“Too, too, too,” crows Miss La La, accepting the goblet she’s offered, “Mercy, Mewsy Fran Stone, I will never fatigue of that dear charming countenance. And just when I’d fallen to thinking that all was lost. Why have we not become best, best, oh best of companions? You know you’re the jewel of this whole institution.”
“I’m flushing — you mustn’t!” says Mewsy, confoundedly. Both women sip their black, viscous Épice du Bengale.
“I hope you won’t feel that I’m fresh, Mewsalorca,” the Queen begins hoarsely, her voice burned charcoal from th’elixir, “But I’m ever so drawn to you, seeing, forgive me, a sister of sorts in you — Mewsy, my sweet little sister.”
Mewsy chafes herself lightly against the brocade of The Old Cheroot’s premium loge.
“Miss La La…” she ventures, demure, at a loss for how to go on.
“Oh, La, call me La, darling Mewmew — it’s La or it’s nothing at all.”
“Well, La then – we’re all just so drunk on starmania, having you here with us, sharing yourself with our quaint little hamlet of three hundred twenty lost souls.”

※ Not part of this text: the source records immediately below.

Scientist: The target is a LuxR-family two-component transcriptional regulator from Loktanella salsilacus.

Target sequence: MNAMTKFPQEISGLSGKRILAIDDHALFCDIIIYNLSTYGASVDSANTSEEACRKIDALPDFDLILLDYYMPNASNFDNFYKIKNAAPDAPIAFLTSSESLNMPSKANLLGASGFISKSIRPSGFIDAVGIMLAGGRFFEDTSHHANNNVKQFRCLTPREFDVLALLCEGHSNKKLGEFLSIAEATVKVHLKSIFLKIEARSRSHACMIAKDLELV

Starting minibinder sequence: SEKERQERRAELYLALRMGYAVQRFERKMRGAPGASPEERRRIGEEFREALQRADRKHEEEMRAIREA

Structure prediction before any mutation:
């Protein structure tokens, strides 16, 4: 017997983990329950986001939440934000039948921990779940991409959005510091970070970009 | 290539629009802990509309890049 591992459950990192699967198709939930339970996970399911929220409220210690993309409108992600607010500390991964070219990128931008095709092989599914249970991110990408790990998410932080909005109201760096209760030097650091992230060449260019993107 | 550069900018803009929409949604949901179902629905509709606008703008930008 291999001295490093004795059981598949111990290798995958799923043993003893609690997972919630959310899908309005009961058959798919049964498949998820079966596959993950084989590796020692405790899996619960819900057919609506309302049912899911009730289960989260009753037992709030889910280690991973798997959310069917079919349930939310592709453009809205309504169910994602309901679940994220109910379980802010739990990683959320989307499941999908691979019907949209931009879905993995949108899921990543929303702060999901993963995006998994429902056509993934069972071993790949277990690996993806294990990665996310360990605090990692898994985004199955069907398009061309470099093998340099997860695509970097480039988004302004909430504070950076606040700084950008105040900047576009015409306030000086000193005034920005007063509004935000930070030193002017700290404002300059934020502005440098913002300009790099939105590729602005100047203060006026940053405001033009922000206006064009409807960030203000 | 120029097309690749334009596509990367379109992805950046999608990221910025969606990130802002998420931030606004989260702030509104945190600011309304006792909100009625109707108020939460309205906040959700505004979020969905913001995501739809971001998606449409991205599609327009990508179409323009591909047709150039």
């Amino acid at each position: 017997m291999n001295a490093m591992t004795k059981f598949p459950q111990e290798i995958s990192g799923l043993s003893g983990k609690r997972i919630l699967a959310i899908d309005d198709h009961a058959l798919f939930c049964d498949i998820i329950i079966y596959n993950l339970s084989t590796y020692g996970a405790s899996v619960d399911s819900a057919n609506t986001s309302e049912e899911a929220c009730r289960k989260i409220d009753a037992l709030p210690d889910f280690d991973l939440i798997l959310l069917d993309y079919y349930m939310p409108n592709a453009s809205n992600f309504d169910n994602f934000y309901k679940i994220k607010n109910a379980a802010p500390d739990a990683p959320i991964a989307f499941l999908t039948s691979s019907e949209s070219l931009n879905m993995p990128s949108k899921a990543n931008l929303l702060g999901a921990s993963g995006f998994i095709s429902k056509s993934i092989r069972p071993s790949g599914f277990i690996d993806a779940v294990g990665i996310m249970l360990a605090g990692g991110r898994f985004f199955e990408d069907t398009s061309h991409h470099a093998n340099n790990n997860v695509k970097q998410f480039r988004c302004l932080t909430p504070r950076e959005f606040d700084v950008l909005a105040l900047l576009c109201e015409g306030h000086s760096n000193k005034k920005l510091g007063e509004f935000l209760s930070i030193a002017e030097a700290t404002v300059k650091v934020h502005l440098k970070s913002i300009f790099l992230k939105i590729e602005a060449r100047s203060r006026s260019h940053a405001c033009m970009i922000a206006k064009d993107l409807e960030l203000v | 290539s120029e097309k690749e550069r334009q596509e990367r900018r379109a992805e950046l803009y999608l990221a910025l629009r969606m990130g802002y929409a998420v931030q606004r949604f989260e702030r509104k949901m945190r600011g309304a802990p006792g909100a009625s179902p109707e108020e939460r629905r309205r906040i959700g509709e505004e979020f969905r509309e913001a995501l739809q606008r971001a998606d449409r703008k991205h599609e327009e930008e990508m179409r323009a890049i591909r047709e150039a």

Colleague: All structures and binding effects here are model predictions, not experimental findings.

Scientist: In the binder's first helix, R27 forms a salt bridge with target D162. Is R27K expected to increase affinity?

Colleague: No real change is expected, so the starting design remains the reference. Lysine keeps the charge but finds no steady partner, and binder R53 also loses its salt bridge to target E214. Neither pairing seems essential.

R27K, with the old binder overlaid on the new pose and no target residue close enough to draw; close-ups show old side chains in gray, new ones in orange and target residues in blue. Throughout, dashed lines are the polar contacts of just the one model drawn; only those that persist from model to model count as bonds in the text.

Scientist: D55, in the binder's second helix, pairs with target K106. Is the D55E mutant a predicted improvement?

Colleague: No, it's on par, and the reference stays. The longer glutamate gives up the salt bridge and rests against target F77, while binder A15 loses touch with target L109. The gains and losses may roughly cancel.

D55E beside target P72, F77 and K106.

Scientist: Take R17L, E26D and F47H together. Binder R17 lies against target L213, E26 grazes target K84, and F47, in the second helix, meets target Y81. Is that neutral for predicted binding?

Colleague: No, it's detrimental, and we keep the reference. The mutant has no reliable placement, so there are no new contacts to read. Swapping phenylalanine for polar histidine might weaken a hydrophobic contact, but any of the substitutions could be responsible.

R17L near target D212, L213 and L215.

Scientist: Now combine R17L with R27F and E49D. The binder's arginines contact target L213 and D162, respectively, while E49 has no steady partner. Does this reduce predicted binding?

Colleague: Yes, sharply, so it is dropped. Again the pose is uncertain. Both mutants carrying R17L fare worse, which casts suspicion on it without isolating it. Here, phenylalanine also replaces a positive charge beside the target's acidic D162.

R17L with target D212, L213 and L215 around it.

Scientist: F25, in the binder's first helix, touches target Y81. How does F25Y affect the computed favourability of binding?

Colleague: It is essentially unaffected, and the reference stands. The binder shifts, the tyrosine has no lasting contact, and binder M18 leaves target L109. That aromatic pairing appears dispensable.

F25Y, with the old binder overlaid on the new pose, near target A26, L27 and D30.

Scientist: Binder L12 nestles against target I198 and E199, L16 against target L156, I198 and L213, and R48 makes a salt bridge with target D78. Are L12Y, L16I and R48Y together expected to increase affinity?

“It’s a blessing, I’m sure, to be taken to bosom by such an historic ensemble. But three hundred twenty? — I’m sure Finch-Marie had said ‘bustling’ — ‘thriving’ — a ‘hot spot’?”

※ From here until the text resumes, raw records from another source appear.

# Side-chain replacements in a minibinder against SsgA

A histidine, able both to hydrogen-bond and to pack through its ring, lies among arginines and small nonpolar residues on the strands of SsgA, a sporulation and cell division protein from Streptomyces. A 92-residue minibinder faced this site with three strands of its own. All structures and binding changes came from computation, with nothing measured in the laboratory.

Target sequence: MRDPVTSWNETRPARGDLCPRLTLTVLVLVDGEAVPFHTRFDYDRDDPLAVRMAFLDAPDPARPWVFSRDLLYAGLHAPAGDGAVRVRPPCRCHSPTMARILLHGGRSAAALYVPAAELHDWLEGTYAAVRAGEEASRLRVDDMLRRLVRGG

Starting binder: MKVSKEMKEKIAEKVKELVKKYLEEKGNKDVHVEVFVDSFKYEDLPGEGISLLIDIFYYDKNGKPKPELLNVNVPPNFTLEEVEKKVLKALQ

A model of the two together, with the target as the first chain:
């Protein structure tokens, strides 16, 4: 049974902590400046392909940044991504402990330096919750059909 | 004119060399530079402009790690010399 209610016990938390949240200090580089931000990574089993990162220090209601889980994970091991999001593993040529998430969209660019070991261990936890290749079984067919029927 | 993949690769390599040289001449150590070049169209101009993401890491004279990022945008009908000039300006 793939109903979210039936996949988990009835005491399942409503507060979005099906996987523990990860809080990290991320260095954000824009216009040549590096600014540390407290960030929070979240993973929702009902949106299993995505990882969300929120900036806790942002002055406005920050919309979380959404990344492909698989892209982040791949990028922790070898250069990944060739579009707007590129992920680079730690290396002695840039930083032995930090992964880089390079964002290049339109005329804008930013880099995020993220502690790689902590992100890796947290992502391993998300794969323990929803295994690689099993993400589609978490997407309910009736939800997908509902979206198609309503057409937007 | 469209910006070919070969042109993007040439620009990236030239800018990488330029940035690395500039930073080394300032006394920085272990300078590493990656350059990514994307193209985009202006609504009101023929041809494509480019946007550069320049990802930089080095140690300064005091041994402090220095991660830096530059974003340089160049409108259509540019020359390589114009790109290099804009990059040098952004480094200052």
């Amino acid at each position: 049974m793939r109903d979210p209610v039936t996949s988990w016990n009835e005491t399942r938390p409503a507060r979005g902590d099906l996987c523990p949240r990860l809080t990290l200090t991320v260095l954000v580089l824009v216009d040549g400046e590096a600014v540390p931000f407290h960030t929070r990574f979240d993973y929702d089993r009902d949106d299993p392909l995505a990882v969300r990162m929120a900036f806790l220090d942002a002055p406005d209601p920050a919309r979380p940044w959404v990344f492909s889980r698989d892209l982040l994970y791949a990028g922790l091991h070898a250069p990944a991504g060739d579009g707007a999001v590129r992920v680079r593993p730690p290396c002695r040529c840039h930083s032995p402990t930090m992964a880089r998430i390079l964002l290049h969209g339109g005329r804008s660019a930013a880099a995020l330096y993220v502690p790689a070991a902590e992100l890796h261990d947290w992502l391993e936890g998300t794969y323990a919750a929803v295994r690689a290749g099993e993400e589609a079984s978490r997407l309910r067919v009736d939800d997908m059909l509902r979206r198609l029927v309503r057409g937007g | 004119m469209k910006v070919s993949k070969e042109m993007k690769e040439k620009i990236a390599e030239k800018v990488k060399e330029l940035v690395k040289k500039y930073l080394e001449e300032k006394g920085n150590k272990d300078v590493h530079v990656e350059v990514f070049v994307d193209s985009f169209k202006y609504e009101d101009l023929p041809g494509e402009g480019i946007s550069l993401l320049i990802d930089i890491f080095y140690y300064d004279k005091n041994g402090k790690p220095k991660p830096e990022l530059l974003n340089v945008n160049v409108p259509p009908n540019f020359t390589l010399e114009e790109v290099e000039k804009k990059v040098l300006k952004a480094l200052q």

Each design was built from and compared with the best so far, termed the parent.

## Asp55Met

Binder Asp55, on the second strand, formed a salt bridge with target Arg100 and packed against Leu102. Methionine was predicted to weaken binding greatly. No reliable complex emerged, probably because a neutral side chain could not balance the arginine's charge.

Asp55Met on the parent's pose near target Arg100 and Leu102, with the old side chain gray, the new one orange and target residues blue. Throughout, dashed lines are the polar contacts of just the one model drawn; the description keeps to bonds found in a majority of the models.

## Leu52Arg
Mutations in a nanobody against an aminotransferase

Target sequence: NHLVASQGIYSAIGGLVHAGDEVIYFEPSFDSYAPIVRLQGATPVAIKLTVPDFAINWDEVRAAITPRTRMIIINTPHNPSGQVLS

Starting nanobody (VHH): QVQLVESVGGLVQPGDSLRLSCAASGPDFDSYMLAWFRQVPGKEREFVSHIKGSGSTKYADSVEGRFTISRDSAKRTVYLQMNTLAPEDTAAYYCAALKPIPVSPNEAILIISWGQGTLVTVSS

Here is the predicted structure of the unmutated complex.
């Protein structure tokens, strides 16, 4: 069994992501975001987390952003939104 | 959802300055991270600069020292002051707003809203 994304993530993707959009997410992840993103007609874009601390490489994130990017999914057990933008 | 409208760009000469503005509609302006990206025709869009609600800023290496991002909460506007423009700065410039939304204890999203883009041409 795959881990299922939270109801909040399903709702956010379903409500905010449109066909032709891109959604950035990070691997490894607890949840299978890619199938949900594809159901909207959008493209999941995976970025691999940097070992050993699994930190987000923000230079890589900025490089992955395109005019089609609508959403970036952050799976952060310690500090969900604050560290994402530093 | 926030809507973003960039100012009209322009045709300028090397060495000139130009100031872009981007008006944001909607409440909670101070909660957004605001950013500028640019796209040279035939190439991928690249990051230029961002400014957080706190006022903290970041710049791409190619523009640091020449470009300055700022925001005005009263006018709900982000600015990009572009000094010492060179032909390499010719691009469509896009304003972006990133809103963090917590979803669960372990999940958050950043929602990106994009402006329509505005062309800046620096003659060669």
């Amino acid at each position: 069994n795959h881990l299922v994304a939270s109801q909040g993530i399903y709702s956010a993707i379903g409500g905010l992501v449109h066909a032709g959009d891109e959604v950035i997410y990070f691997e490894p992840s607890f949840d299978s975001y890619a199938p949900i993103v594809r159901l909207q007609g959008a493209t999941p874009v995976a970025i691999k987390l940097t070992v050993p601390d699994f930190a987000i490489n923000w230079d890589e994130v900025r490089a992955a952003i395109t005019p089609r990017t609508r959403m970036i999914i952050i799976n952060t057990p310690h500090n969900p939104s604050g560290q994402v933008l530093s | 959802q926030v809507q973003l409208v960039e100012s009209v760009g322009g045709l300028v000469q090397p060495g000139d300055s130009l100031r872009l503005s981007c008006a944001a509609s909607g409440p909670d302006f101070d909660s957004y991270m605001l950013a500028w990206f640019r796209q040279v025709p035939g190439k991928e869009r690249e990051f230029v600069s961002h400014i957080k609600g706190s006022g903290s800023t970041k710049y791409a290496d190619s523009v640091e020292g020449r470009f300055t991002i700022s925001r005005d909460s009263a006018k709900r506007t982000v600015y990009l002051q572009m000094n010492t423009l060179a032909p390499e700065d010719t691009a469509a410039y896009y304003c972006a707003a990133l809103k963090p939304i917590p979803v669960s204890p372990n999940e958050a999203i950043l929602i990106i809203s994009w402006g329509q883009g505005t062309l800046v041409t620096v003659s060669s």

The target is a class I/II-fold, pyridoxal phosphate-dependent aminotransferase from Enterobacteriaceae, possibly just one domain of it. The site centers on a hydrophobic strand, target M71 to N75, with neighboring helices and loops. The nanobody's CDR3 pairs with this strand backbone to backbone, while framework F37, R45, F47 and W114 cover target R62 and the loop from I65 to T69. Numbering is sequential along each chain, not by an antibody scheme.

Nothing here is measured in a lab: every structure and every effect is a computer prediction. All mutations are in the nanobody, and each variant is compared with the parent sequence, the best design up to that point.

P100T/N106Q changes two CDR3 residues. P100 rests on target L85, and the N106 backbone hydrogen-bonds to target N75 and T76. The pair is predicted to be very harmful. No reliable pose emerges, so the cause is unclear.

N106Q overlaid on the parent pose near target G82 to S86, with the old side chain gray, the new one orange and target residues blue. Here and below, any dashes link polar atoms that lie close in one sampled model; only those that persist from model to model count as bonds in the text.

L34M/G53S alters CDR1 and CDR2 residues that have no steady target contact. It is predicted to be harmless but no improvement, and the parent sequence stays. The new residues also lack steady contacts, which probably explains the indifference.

“It’s her business to know, I suppose…” murmurs Mewsy. She worries a dark-crimson curl. “I, like you, ‘ve not been out in just… ever.”
“Six weeks today since I came,” says the Queen — and then, with a furrow: “I’ve counted, I’m sorry to say.”

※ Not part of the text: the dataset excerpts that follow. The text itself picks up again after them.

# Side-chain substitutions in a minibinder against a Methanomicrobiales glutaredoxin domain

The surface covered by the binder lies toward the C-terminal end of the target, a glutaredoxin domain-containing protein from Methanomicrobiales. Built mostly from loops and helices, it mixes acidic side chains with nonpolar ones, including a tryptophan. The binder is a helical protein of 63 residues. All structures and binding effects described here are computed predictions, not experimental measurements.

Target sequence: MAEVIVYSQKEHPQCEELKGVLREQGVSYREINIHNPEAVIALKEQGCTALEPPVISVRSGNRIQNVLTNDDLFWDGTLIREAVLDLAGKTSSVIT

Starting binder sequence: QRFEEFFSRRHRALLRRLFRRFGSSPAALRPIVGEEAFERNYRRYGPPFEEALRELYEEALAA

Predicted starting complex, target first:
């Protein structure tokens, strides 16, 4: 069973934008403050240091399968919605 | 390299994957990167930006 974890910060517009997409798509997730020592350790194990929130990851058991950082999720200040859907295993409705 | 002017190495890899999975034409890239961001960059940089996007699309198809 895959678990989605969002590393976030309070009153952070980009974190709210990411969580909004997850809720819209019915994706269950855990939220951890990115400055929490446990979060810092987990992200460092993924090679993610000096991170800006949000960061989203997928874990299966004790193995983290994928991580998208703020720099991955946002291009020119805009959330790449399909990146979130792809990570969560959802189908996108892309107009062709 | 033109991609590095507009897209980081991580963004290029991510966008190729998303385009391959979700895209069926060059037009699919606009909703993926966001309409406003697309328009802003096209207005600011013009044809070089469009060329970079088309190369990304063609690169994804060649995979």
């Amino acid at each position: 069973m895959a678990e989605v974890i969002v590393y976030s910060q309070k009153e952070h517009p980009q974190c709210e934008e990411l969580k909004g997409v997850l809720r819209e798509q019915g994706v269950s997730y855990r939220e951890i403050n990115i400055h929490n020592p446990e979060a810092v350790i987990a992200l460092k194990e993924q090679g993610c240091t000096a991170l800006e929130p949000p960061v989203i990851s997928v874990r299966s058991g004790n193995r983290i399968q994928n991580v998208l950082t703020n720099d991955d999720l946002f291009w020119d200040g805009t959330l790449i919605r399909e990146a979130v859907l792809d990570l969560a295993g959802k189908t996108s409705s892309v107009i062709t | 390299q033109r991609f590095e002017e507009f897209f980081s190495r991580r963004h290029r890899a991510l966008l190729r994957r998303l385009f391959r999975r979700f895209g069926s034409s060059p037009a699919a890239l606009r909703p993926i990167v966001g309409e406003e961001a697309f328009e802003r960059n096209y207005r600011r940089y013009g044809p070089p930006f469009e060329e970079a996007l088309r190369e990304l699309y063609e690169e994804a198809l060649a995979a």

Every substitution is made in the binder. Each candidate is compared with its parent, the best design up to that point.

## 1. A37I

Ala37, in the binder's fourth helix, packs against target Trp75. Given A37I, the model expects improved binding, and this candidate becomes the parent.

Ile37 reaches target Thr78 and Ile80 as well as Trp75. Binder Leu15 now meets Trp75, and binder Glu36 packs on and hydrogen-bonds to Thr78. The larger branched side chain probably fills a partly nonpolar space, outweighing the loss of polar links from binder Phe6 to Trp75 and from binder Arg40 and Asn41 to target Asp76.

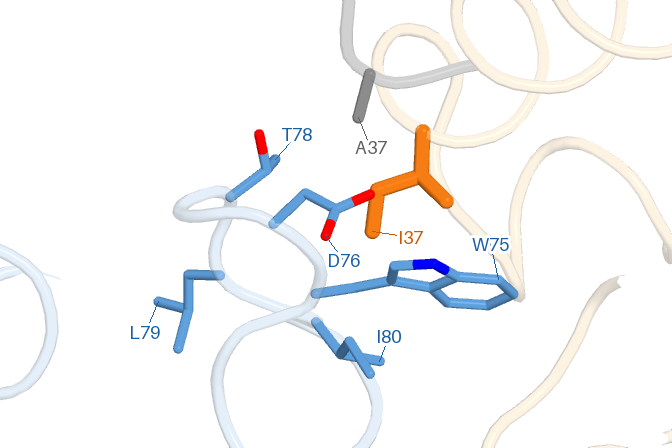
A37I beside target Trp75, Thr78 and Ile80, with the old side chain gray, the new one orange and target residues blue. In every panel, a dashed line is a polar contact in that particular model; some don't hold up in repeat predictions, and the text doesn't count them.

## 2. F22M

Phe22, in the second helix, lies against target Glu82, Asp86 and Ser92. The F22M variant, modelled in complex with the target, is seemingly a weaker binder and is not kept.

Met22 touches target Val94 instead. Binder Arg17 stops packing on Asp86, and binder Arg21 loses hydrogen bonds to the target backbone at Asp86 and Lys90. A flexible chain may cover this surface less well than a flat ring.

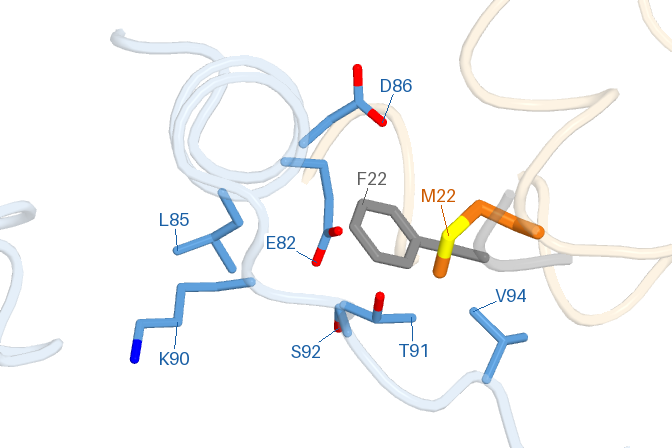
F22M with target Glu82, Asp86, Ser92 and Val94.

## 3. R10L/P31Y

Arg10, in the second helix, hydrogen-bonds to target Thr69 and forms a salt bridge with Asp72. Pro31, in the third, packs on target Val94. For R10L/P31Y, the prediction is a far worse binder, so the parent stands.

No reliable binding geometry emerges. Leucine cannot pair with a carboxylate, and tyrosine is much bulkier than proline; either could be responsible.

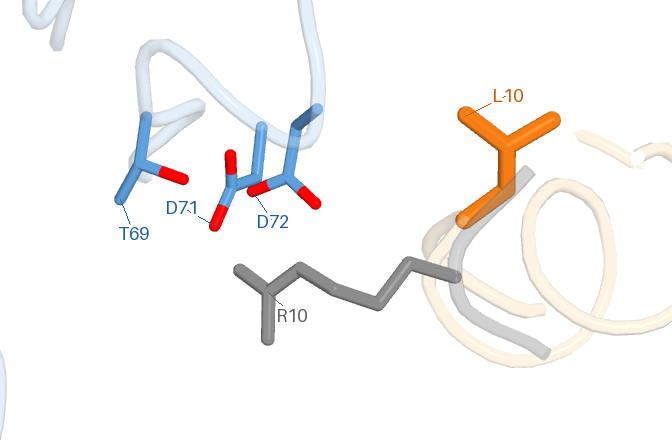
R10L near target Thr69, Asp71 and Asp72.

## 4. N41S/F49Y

“My dear, yes, I do beg indulgence, for — well, for our whole filthy crew. The trains never run as they should here in Barebones, and neither does anything else. But the charm — well… the charm. We must take consolation in that.”
“It does have its charm.”
Épice. Smiles. Silence.
“Since we — well —“ La La starts up again, running her fingers along the divan. “Everyone’s been just like peaches and milk to me, couldn’t have dreamed of it sweeter. Still, should one wonder aloud if we’ll start soon… responses do tend to the murky.”
Mewsy Fran Stone nods with infinite sadness, surveying the Club’s second-swishest room.
“You mustn’t lose heart,” she says softly, “I’m sure it will still be divine.”
“Have you heard something?” La La leans forward intently, kimono-clad chests spilling forth. “This delay — well, I’ve never seen anything like it, and honestly, darling, I’m withering up on the vine.”
“My friend — Mr. Crane — you’ll have seen him, perhaps… dearest chap from Logistics down there… He was saying just now that he’s sure that they’ll make it all work. It may not turn out quite as we had imagined, of course, but — and don’t think me flatterer, La — you could step out in paper pyjamas and nightcap and have the whole town at your feet. We’re so lucky, so terribly lucky you’re here.”
“Kind of you,” La La says, imperceptibly wincing, “But surely it won’t come to that.”
“Indeed. And that’s just how we all must be facing it. Brow smooth, implacable, tits to the sky. Don’t let’s listen to Dreary Doloreses, shall we? You’re resolute, all the others will follow.”
“I — well, I —” blinking, Miss La La drains downs her black roiling draught.
“Mustn’t fret, lovely La La; I’ll drop in as much as I’m able. Stay pert, and at very least, think of the stories! My Year in the Country: Miss La La’s Foray Into Indolence.”
“A memoir…” La smiles back faintly.
“Just so. It’ll all come out right as white nightshade. You’ll see.”